Ultrasound-targeted microbubble destruction technology delivering -klotho to the heart enhances FGF21 sensitivity and attenuates heart remodeling post-myocardial infarction

Fibroblast growth factor (FGF)21 is a peptide hormone that improves mitochondrial function and energy metabolism, and the deficiency of its co-receptor beta-klotho (KLB) causes decreased FGF21 sensitivity. The present study examined whether the cardiac delivery of plasmids containing the KLB gene via ultrasound-targeted microbubble destruction (UTMD) enhances the efficacy of FGF21 against heart failure post-acute myocardial infarction (AMI). For this purpose, the levels of FGF21 in patients and rats with heart dysfunction post-infarction were determined using ELISA. Sprague-Dawley rats received the 3X UTMD-mediated delivery of KLB@cationic microbubbles (KLB@CMBs) 1 week following the induction of AMI. Echocardiography, histopathology and biochemical analysis were performed at 4 weeks following the induction of AMI. The results revealed that patients with heart failure post-infarction had higher serum FGF21 levels than the healthy controls. However, the downstream signal, KLB, but not alpha-klotho, was reduced in the heart tissues of rats with AMI. As was expected, treatment with FGF21 did not substantially attenuate heart remodeling post-infarction. It was found that decreased receptors KLB in the heart may result in the insensitivity to FGF21 treatment. In vivo, the UTMD technology-mediated delivery of KLB@ CMBs to the heart significantly enhanced the effects of FGF21 administration on cardiac remodeling and mitochondrial dysfunction in the rats following infarction.

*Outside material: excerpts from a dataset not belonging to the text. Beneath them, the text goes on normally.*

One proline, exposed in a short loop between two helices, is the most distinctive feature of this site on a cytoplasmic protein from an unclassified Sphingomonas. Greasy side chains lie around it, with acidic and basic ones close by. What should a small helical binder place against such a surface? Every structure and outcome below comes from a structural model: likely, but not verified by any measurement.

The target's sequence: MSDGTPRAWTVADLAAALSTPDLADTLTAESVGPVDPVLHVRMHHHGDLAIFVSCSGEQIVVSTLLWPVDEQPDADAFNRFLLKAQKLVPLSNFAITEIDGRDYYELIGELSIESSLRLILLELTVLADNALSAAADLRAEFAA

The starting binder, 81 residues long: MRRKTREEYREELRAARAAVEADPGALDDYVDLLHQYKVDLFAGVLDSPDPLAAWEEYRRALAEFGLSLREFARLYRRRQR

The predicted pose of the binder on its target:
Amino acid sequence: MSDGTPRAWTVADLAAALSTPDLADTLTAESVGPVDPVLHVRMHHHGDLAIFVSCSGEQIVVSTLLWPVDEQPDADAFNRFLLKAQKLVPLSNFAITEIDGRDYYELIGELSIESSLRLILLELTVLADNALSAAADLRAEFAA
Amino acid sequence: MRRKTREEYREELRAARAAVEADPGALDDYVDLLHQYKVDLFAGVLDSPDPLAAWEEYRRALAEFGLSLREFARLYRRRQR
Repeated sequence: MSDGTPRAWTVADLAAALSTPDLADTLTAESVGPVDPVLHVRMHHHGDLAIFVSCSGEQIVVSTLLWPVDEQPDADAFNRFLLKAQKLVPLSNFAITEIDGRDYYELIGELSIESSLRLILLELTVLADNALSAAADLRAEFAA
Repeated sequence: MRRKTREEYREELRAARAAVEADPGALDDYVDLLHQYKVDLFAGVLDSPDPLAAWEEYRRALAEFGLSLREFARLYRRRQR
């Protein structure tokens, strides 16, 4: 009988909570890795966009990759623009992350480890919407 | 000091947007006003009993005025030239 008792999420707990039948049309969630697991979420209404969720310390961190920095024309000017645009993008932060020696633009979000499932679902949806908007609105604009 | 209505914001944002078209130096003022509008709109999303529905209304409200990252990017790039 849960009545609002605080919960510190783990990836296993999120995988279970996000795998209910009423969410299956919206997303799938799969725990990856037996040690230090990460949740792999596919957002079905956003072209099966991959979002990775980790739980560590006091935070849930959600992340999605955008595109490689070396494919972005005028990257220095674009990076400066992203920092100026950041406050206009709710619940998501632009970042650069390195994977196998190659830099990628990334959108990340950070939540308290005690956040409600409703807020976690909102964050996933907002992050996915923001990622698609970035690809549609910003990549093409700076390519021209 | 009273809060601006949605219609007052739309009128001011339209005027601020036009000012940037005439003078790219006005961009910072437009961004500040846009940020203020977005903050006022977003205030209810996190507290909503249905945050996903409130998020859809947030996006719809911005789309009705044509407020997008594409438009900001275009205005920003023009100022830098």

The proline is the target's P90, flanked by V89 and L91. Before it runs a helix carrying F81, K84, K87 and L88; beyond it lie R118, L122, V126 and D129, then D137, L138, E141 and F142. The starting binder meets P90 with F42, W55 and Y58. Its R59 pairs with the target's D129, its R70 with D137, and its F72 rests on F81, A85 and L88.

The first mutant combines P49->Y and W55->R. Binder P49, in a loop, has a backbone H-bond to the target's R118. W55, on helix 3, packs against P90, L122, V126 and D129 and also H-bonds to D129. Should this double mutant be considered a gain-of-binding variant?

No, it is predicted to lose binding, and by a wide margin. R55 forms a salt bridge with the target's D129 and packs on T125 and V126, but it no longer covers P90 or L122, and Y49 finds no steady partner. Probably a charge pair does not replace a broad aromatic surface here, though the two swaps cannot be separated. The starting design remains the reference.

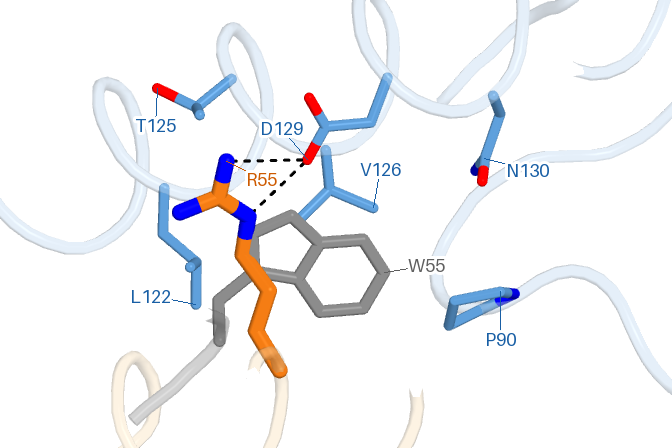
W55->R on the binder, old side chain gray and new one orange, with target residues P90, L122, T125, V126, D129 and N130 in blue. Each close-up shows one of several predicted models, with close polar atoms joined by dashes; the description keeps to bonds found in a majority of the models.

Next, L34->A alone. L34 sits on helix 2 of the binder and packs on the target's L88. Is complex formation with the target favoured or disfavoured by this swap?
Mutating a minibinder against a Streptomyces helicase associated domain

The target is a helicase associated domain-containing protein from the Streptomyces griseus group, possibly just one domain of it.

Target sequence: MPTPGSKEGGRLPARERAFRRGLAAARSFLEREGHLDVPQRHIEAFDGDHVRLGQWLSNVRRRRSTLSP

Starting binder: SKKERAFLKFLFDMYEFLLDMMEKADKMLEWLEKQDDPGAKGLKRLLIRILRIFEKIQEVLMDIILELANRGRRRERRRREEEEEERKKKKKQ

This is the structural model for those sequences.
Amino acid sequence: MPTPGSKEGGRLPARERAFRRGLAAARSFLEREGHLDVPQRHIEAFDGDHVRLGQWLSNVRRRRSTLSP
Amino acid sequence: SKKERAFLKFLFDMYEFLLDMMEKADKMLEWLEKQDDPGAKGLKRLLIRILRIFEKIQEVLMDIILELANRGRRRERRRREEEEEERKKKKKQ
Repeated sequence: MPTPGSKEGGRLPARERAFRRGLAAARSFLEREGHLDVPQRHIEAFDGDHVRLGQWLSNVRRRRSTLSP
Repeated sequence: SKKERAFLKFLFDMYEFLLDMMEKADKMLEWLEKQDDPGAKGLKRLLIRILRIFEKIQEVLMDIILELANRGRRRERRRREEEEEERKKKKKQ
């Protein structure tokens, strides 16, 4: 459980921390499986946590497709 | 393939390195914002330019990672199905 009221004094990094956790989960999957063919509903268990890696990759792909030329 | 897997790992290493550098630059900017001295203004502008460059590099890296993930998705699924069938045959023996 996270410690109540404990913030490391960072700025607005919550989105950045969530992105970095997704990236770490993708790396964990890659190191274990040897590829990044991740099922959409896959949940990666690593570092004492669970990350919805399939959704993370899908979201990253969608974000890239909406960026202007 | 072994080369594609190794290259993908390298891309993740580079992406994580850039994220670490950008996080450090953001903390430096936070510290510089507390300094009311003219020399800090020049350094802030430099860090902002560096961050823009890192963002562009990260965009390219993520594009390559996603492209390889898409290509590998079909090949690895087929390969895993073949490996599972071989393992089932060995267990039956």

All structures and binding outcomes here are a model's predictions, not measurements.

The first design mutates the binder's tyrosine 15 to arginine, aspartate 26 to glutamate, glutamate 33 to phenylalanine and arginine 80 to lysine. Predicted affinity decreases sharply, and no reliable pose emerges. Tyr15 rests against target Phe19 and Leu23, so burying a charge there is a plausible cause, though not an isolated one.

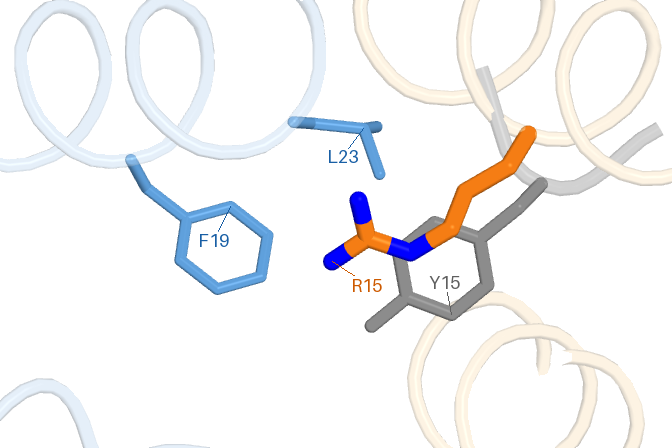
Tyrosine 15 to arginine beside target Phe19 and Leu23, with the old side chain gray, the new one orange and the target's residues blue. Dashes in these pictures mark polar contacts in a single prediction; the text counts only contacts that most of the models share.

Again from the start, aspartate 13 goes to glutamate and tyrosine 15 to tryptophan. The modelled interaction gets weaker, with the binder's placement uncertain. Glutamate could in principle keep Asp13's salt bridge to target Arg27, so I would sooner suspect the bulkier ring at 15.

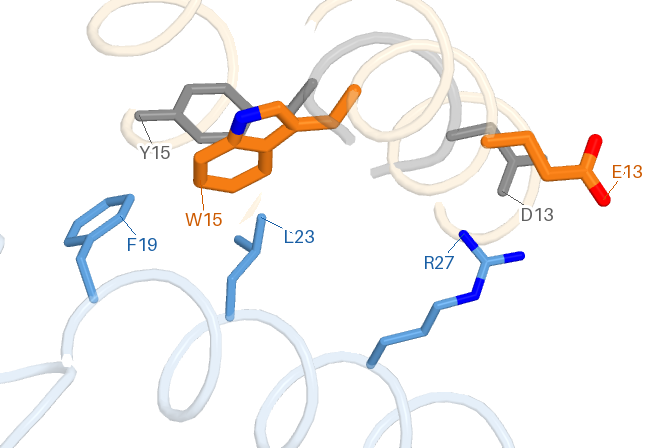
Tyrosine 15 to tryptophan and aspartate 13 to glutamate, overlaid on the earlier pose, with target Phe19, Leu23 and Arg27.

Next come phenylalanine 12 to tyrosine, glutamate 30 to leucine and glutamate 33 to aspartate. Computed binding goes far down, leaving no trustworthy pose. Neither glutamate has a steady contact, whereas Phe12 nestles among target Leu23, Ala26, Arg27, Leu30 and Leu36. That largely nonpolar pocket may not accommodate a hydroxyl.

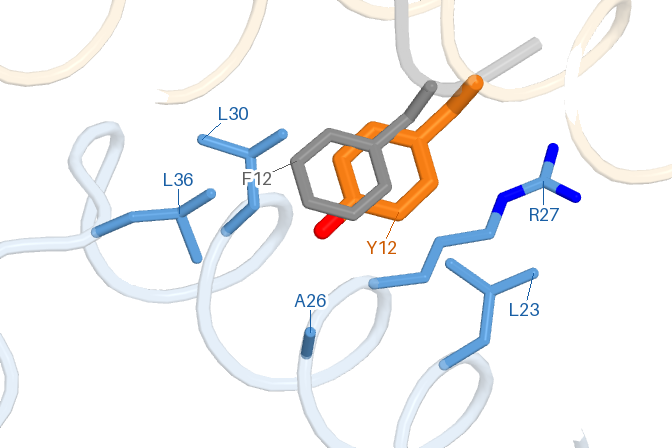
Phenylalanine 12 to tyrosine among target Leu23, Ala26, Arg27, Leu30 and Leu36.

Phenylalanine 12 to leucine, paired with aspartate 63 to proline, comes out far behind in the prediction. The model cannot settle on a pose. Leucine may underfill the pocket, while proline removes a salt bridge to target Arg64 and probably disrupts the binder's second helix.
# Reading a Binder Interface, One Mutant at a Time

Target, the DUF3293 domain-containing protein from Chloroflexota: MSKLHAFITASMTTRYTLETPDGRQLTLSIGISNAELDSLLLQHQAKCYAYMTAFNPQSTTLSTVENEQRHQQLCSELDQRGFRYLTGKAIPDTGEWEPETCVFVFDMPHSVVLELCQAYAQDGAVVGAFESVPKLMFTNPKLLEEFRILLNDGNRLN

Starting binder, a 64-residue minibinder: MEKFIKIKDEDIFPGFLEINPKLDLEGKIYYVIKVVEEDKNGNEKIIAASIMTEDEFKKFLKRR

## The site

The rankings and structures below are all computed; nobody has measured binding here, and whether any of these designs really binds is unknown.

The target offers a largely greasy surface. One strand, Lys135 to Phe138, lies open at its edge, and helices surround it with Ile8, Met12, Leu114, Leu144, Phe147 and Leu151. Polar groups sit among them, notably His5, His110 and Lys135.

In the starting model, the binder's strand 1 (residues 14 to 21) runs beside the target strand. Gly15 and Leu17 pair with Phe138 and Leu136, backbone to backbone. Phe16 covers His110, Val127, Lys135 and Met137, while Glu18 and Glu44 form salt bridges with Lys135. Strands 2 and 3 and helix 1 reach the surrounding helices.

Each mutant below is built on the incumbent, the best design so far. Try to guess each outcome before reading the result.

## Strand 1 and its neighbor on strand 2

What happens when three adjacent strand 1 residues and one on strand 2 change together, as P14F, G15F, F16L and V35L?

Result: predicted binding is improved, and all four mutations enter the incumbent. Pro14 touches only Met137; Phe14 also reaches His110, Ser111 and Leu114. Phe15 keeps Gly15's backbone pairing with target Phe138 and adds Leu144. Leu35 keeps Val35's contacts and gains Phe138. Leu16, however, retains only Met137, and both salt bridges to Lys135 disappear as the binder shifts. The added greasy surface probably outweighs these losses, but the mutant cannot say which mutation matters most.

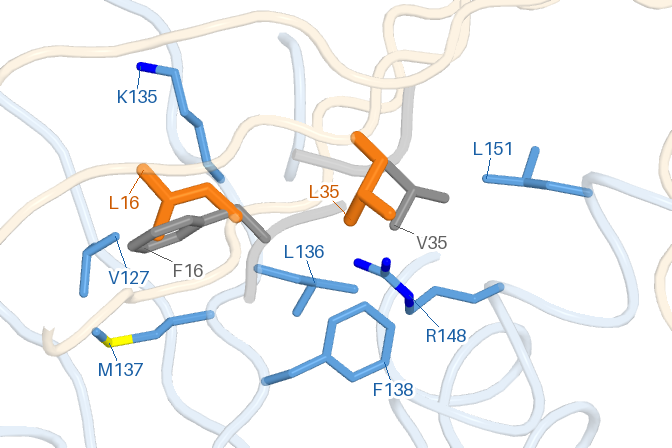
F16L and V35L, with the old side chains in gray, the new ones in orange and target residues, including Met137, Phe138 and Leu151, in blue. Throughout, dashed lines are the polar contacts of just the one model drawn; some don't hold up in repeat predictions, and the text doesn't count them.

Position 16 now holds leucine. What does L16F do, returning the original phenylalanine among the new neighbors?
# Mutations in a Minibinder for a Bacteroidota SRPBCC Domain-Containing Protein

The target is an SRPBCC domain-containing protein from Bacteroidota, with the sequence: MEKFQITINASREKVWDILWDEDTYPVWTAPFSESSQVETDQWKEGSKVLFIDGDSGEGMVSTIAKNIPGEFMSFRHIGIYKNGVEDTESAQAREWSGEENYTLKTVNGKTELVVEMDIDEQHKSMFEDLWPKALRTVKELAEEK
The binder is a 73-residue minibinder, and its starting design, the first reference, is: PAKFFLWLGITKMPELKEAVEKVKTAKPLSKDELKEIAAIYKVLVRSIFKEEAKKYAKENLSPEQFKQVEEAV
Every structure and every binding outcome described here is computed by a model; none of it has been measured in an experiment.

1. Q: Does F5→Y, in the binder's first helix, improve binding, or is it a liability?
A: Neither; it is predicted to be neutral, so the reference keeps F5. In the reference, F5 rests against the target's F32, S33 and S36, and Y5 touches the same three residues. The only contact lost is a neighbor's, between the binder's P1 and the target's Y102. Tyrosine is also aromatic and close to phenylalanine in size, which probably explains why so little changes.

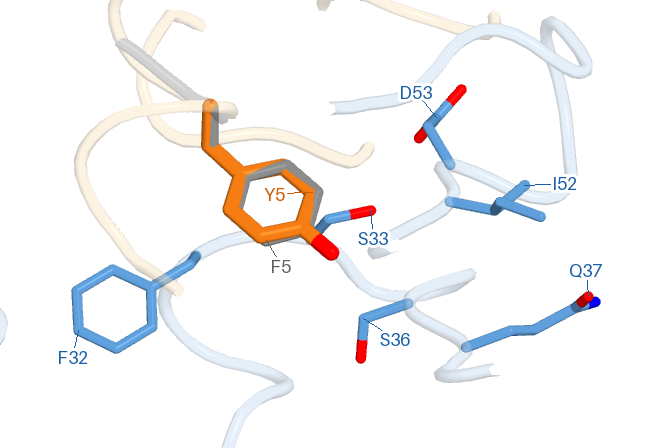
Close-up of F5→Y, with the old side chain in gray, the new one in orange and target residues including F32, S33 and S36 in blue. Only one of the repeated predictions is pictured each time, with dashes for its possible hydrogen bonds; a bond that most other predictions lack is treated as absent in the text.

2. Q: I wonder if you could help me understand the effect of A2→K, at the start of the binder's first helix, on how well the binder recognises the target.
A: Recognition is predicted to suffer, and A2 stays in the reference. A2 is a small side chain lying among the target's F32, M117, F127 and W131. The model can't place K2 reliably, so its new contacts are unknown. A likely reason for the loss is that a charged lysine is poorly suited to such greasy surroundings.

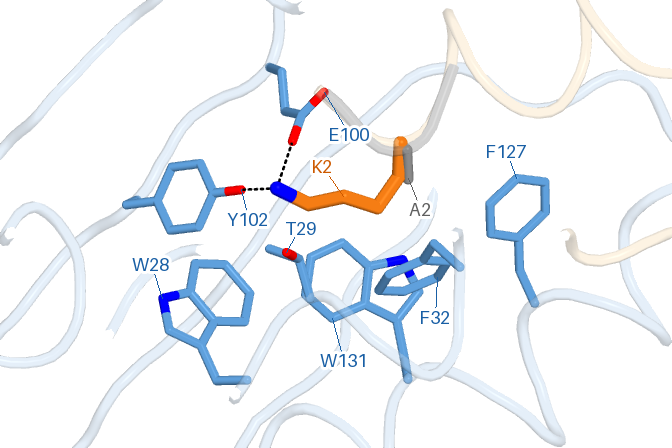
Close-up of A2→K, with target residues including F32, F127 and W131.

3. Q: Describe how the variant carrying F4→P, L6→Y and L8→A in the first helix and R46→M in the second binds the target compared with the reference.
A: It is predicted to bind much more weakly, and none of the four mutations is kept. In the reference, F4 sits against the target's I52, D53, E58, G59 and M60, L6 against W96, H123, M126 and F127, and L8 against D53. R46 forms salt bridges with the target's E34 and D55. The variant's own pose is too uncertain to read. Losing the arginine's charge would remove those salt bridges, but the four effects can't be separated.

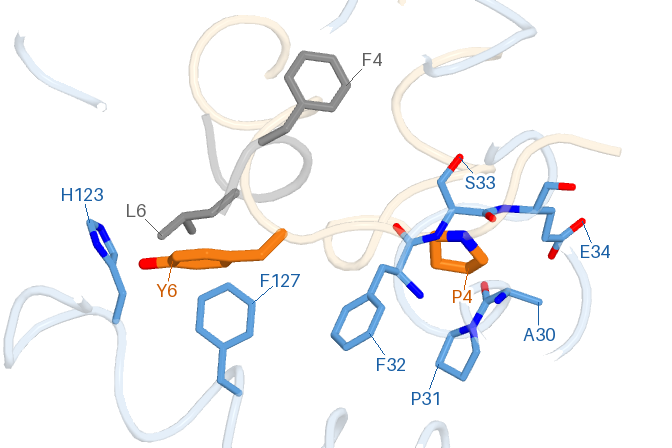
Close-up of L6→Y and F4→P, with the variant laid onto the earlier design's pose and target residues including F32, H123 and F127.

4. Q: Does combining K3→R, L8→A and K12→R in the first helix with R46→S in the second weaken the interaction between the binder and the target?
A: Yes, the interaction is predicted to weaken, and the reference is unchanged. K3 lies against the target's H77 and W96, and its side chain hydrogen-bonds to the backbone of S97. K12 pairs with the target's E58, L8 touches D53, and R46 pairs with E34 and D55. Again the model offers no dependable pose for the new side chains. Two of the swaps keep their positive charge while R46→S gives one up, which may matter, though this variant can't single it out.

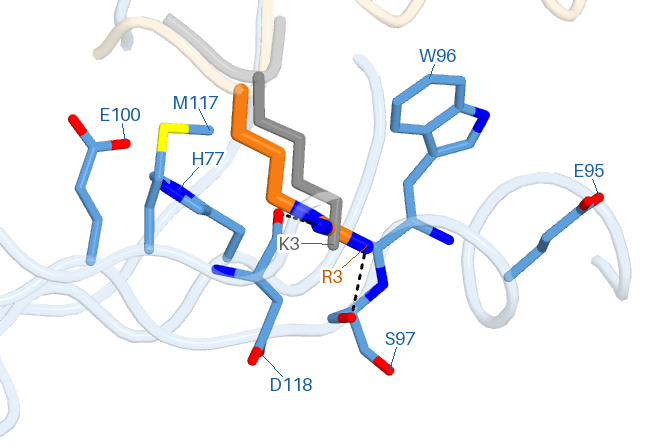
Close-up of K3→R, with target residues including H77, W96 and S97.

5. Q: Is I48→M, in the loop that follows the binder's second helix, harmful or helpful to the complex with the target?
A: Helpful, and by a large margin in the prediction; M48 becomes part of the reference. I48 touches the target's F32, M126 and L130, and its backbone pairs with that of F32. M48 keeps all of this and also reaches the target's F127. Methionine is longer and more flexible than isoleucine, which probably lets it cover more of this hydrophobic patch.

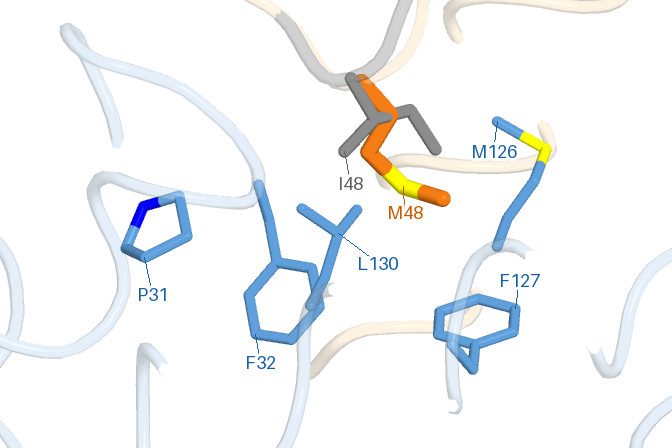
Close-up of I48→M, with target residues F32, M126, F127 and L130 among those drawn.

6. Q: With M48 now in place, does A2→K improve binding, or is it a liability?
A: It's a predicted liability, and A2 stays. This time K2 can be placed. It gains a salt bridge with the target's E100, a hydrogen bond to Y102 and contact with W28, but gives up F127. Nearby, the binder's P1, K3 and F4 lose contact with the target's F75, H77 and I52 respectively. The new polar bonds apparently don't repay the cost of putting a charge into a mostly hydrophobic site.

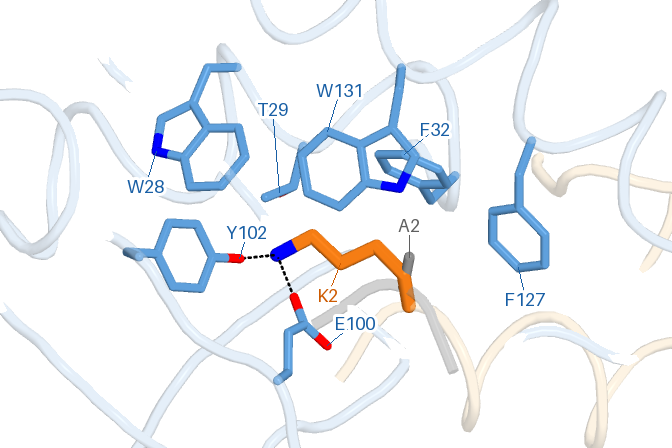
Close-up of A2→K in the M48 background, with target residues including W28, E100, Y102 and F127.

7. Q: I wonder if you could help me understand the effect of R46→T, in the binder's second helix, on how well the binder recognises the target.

The delivery of KLB to the heart by UTMD and the administration of FGF21 attenuated mitochondrial impairment and oxidative stress by activating nuclear factor erythroid 2-related factor 2 signals. On the whole, the present study demonstrates that the cardiac delivery of KLB significantly optimizes the cardioprotective effects of FGF21 therapy on adverse heart remodeling. UTMD appears a promising interdisciplinary approach with which to improve heart failure post-myocardial infarction.